Coffman hesitated Thursday. He confirmed that a gang had “taken over” a few apartment complexes in the city, but he wouldn’t say they were actually part of TdA.

He tried to temper the picture of mass lawlessness Fox painted of Aurora by saying, “It’s certainly not the whole city and that the leader of the TdA in Colorado — a figure Jurinsky and conservative news organizations have dubbed “Cookie Monster” – has been arrested and is in police custody.

Still, Coffman agreed with the Fox host that “it’s very serious nonetheless.” en: ‘It’s a terrible situation.’

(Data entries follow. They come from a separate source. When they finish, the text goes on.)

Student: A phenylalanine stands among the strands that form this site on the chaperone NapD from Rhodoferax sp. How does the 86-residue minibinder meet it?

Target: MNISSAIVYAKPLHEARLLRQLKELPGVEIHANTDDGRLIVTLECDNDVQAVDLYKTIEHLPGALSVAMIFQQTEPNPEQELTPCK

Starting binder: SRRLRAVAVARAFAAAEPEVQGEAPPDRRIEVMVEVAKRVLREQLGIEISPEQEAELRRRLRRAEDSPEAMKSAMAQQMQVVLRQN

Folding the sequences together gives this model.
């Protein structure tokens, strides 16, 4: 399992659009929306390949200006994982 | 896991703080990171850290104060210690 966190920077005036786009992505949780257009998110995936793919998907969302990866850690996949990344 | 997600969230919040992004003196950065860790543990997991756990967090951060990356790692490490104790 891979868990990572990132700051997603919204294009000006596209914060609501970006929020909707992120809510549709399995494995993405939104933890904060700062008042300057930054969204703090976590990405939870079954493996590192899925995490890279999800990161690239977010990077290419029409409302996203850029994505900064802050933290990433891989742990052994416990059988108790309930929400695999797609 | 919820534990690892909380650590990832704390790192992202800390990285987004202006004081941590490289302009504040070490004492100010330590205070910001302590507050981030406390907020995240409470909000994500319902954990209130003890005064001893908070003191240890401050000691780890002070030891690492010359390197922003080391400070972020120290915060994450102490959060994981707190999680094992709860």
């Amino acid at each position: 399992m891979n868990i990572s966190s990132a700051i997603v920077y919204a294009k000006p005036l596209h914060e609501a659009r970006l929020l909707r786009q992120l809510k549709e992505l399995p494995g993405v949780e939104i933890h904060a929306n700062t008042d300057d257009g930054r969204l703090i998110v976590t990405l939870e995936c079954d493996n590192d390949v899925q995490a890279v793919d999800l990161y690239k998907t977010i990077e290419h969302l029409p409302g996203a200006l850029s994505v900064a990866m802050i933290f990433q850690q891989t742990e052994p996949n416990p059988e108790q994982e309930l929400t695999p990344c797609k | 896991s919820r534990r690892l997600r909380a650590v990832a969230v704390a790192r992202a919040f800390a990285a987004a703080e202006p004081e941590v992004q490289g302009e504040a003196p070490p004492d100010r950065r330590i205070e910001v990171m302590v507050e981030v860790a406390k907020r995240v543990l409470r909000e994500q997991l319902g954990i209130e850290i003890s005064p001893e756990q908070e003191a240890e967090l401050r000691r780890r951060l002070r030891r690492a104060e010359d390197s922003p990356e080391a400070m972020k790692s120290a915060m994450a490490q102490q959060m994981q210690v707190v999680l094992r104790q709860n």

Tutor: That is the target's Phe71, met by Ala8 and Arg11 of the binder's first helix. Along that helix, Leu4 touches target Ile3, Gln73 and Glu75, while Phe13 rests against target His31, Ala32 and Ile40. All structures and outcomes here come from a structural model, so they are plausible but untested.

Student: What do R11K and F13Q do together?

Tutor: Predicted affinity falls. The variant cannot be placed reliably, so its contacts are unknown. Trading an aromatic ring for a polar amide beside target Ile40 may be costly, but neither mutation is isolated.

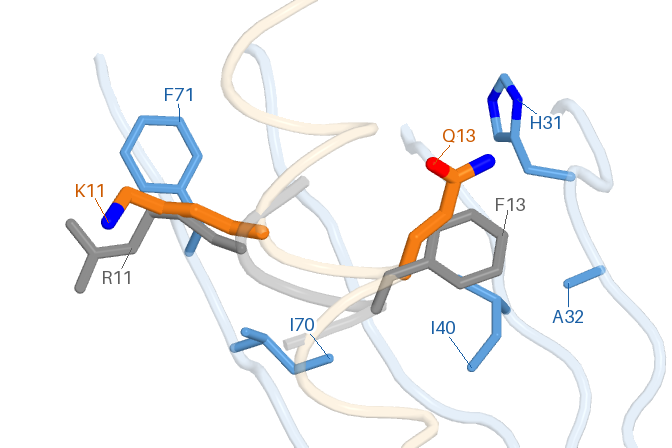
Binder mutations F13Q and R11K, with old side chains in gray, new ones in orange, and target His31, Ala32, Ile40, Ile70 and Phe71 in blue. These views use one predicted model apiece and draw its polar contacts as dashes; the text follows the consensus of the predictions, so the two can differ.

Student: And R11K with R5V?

Hours later, after Polis publicly criticized him, Coffman tempered his message on 9News’ NEXT, calling the descriptions of the problem “an incredible exaggeration.”

“We’re in a kind of hysterical environment about this. It’s a real problem. It’s being addressed. It’s isolated, he told reporter Kyle Clark.

Denver Mayor Mike Johnston said Fox News and other reporters completely misrepresented the magnitude of what he also called isolated incidents.

Coffman said Aurora “did everything we could to honestly Venezuelan migrants “out of the city,” and suggested that the federal government nevertheless work with local nonprofits, behind the city’s back, to “get them there.” He went on to say that the flow of migrants is “not our problem, but rather a federal problem.

“They have to solve it, not us. But somehow we got sucked into this, he said.